Alto de Lodares

Le truc c’est de chercher la sta­tion-ser­vice la moins vis­i­ble, la mieux nichée, la plus intime. La dif­férence sur le plein per­met d’é­conomiser l’équiv­a­lent d’un menu ou d’une tournée d’apéri­tif. Dis comme ça, la chose à l’air sim­ple, mais il faut garder l’œil ouvert sur des cen­taines de kilo­mètres et analyser les pan­neaux per­chés au fond des paysages. A Lodares, j’en trou­ve un der­rière un petite cordil­lère. Edi­fice de tôle blanche dressé sur un ter­rain vague. Des semi-remorques à la manœu­vre. Dans la cab­ine, une femme pom­p­iste. Elle met ses gants, ouvre mon réser­voir, fait couler le diesel. Le pied sur mon pneu Cli­mate Cross elle demande:

-Sont vrais ces Michelin?

-Vrais? Oui bien sûr! Parce qu’il y en a des faux?
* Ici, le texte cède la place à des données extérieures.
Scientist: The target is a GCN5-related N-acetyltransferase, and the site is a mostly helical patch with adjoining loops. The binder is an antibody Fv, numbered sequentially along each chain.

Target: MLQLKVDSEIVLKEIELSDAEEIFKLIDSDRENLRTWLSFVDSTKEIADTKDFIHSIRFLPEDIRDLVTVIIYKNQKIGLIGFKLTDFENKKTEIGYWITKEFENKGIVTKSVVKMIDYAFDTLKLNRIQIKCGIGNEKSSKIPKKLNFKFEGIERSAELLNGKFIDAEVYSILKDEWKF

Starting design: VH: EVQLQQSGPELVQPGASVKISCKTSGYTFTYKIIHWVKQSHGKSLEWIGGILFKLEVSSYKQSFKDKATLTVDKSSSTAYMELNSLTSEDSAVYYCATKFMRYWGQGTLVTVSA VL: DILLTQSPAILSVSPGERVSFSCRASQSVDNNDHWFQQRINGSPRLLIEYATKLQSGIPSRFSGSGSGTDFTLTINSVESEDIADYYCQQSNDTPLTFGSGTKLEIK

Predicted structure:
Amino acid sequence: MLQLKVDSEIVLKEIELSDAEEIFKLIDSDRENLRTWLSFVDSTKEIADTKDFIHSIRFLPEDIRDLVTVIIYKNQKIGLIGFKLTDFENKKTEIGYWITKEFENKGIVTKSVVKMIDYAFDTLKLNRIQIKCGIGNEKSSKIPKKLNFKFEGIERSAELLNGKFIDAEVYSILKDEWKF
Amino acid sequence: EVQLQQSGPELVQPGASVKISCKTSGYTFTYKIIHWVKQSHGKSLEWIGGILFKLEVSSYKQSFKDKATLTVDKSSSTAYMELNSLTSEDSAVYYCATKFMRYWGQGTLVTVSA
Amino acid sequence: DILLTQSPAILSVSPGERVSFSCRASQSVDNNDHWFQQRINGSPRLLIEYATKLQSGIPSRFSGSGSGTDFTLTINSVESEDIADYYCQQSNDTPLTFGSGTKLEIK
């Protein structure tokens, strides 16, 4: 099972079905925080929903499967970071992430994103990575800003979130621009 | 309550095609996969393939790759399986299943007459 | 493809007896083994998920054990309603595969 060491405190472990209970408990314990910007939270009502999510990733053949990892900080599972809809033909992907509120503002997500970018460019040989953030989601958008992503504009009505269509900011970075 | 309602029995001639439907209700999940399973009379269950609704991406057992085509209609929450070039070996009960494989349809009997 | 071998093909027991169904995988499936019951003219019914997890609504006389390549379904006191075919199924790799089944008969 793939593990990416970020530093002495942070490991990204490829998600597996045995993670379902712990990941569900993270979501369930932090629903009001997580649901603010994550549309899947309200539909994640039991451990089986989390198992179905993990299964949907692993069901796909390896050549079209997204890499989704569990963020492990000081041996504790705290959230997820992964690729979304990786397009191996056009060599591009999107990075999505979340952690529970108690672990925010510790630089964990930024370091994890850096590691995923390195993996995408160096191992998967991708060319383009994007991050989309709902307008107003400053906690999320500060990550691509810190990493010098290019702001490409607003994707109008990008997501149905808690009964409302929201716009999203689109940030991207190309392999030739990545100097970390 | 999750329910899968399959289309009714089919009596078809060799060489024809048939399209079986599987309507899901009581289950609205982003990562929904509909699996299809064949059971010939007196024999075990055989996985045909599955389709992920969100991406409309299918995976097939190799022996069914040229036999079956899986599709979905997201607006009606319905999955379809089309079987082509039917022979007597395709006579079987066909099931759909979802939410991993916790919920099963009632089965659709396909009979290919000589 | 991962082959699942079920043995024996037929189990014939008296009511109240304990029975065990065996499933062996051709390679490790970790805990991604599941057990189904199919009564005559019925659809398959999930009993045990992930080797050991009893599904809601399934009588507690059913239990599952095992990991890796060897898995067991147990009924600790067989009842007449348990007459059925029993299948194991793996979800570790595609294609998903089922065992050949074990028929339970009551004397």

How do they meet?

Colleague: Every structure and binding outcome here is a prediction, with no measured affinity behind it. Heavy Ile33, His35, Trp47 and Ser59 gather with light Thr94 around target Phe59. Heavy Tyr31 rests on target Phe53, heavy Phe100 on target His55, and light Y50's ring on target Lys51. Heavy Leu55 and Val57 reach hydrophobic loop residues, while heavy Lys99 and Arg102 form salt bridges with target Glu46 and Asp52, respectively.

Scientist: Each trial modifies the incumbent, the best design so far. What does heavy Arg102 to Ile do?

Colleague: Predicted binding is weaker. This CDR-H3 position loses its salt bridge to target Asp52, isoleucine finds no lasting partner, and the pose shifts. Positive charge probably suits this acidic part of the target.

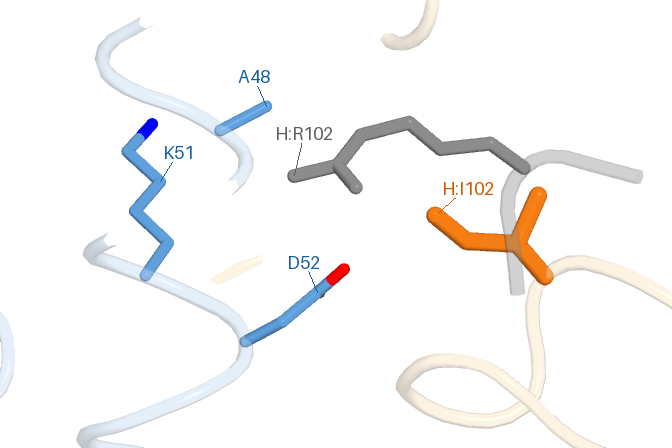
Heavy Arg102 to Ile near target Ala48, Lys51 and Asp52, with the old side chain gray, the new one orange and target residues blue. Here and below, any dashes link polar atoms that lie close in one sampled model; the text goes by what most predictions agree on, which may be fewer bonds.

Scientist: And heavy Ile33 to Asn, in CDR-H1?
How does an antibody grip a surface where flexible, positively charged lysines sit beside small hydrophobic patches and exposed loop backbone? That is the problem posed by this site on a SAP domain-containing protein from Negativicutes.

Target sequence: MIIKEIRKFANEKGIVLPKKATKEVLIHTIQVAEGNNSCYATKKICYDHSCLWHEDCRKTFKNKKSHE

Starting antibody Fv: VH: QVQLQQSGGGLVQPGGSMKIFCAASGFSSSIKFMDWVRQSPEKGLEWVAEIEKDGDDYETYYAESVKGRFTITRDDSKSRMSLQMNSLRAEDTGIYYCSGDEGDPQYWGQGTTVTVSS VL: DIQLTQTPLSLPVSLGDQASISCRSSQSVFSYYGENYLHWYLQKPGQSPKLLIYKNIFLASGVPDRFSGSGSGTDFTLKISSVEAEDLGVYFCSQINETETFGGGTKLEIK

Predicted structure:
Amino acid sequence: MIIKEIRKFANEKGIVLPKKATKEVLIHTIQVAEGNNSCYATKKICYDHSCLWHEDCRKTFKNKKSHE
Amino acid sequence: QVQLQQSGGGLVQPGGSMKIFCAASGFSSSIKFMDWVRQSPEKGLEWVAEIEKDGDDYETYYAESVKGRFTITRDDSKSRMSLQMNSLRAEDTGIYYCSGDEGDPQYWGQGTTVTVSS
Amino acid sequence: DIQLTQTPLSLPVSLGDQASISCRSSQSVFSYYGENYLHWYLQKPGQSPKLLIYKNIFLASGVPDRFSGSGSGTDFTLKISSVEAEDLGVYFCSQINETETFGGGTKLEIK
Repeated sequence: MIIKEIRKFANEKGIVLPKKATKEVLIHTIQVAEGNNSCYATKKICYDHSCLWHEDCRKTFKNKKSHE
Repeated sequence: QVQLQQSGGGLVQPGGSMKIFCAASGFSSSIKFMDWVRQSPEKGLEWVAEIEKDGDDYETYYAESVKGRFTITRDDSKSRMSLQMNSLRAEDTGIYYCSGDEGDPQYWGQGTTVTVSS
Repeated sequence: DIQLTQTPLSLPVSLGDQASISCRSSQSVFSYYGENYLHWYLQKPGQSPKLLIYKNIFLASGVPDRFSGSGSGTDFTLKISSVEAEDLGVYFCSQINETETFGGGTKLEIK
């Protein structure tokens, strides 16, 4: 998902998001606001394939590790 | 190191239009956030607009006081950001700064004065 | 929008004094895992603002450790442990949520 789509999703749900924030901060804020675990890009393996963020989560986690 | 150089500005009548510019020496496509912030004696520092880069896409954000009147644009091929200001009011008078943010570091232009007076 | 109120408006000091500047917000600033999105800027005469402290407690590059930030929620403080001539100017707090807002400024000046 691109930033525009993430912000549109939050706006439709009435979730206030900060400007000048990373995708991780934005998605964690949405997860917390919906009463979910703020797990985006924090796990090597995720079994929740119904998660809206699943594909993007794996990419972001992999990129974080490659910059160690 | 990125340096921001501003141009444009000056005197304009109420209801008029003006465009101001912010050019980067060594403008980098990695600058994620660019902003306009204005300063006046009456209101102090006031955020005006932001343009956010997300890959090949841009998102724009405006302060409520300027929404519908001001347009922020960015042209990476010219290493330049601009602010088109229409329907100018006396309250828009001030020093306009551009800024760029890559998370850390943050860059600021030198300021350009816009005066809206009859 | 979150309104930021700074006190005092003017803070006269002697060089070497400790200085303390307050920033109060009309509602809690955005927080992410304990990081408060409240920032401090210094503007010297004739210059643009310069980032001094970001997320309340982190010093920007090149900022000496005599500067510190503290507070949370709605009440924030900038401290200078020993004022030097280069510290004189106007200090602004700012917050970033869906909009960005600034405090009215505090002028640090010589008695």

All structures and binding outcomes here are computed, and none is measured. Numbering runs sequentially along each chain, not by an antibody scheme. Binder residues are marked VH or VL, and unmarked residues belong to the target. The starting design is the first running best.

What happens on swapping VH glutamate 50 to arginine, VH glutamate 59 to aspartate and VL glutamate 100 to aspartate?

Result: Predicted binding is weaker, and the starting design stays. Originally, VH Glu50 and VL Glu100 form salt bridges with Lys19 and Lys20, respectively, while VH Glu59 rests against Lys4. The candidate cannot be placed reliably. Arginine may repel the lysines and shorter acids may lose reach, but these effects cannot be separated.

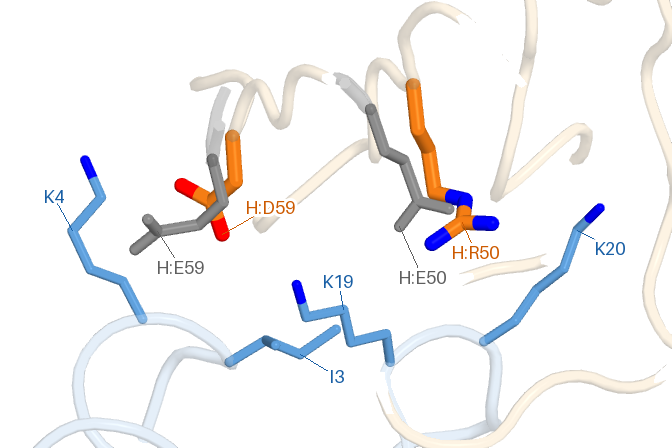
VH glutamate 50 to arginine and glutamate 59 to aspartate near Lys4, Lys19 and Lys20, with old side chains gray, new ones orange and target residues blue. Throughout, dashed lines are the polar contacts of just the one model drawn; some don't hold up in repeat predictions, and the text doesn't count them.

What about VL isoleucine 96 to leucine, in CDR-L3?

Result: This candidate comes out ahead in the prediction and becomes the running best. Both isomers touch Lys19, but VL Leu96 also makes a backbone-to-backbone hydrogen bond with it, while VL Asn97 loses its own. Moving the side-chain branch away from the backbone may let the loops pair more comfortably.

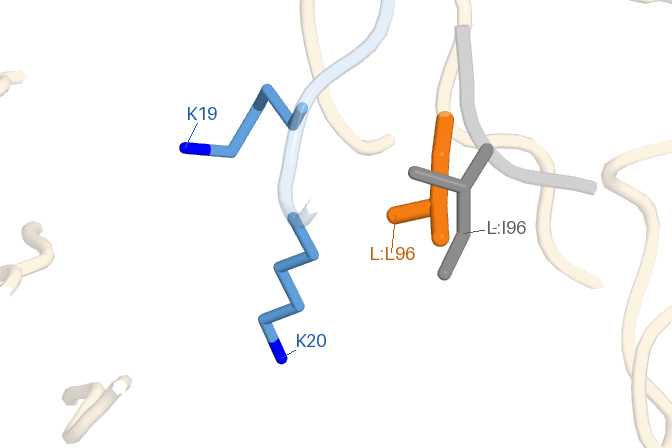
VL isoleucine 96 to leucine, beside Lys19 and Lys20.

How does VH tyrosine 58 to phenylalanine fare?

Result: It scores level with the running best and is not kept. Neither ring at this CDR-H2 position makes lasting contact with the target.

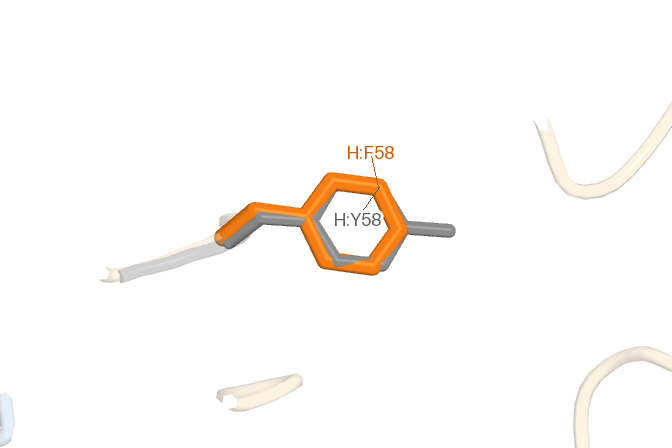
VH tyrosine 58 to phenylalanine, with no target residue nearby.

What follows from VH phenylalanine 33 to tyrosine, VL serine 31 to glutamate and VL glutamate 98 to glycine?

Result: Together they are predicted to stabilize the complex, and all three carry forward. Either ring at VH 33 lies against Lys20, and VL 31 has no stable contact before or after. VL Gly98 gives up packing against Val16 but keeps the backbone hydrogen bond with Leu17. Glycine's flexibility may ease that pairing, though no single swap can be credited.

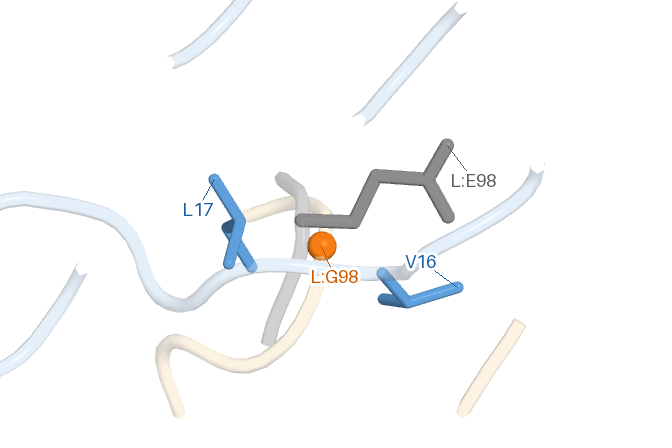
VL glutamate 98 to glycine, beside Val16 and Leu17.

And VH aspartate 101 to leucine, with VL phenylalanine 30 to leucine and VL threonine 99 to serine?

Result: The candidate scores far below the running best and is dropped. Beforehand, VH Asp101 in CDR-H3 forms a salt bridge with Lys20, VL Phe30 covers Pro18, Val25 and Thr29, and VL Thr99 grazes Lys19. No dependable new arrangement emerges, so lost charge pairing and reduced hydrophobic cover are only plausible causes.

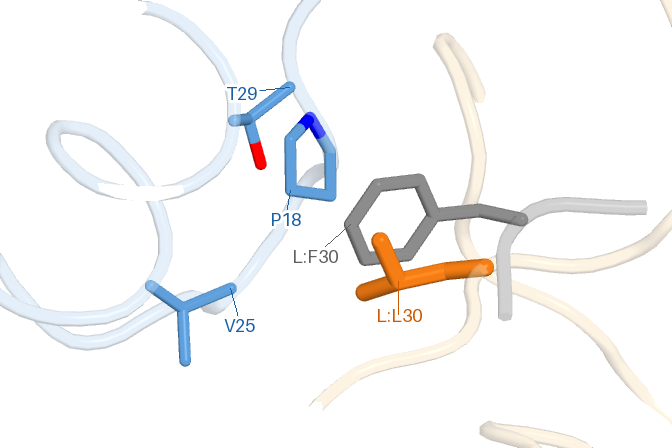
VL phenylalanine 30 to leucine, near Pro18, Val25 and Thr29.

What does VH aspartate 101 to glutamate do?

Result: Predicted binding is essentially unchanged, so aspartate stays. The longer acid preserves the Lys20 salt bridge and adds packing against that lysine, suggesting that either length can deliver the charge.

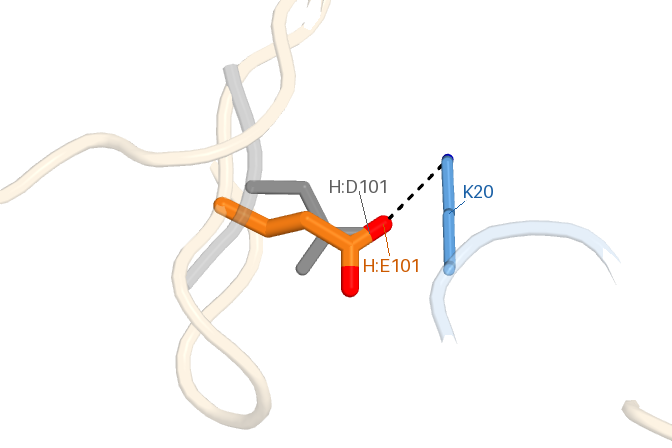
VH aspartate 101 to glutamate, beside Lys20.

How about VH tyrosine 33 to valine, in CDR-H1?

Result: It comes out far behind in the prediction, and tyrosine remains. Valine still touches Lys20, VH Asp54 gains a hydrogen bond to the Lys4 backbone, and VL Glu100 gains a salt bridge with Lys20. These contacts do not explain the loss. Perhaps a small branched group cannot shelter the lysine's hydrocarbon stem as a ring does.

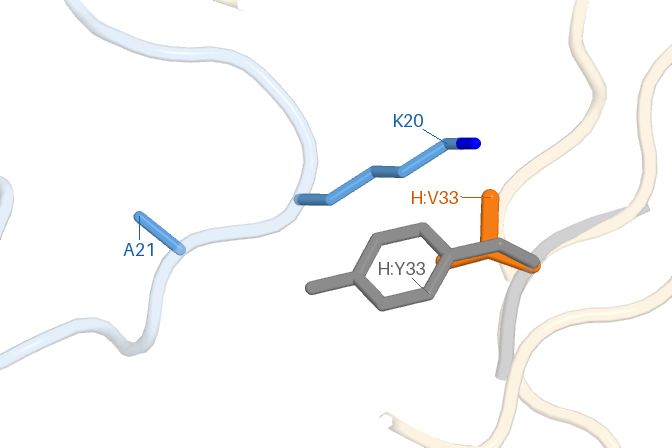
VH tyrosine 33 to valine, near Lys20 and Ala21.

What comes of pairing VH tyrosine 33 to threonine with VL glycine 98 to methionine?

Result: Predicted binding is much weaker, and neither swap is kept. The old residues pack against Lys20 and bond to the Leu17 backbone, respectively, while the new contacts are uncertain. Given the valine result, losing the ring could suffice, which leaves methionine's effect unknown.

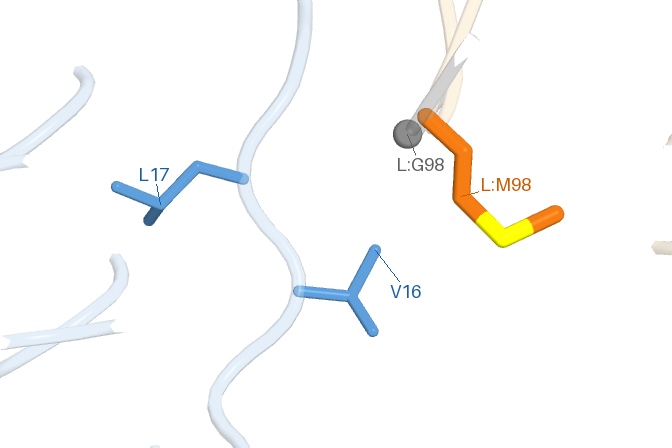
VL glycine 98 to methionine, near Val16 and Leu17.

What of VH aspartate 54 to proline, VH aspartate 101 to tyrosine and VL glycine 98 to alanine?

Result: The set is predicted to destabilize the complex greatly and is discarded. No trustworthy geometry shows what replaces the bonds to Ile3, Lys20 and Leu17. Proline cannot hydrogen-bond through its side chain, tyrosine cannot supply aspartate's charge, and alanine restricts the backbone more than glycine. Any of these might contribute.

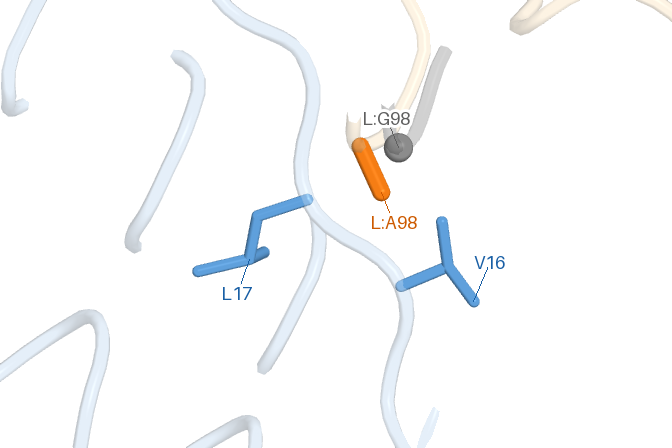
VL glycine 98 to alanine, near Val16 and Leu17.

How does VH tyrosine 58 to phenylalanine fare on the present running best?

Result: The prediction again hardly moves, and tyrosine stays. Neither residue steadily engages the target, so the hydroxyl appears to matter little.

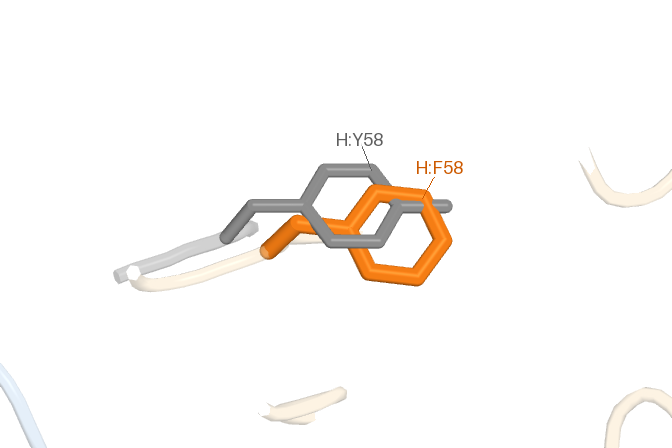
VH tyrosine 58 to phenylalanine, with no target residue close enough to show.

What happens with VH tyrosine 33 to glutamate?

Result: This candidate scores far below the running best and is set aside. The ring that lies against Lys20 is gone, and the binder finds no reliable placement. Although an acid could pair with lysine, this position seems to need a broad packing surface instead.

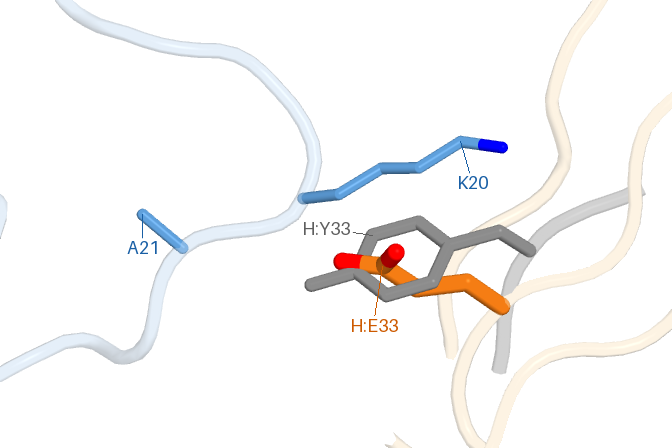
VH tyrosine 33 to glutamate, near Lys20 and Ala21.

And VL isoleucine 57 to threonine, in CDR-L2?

-Et com­ment M’sieur, y’a des faux en tout, les vôtres ils doivent coûter dans les 100 balles pièce eh bien on peut en trou­ver pour huit balles, de la copie chinoise.

A ce moment-là, un routi­er descend de son camion, il lance à la pompiste:

-Hé María, où as tu mis ton mari?

-Il y a longtemps que je l’ai envoyé promen­er! Non mais!

Elle se remet à taper du pied sur mon pneu:

-C’est comme pour les goss­es, on en fait trois ou qua­tre, ou même cinq, et il y en a tou­jours un qui est une copie des autres et celui-là, il marche moins bien, il a pas de qual­ité, on peut rien en faire.

Puis elle se lance en dialecte dans un dis­cours sur les ver­tus des vrais enfants et des faux adultes qui me fait rire aux larmes bien que n’y com­prenne goutte.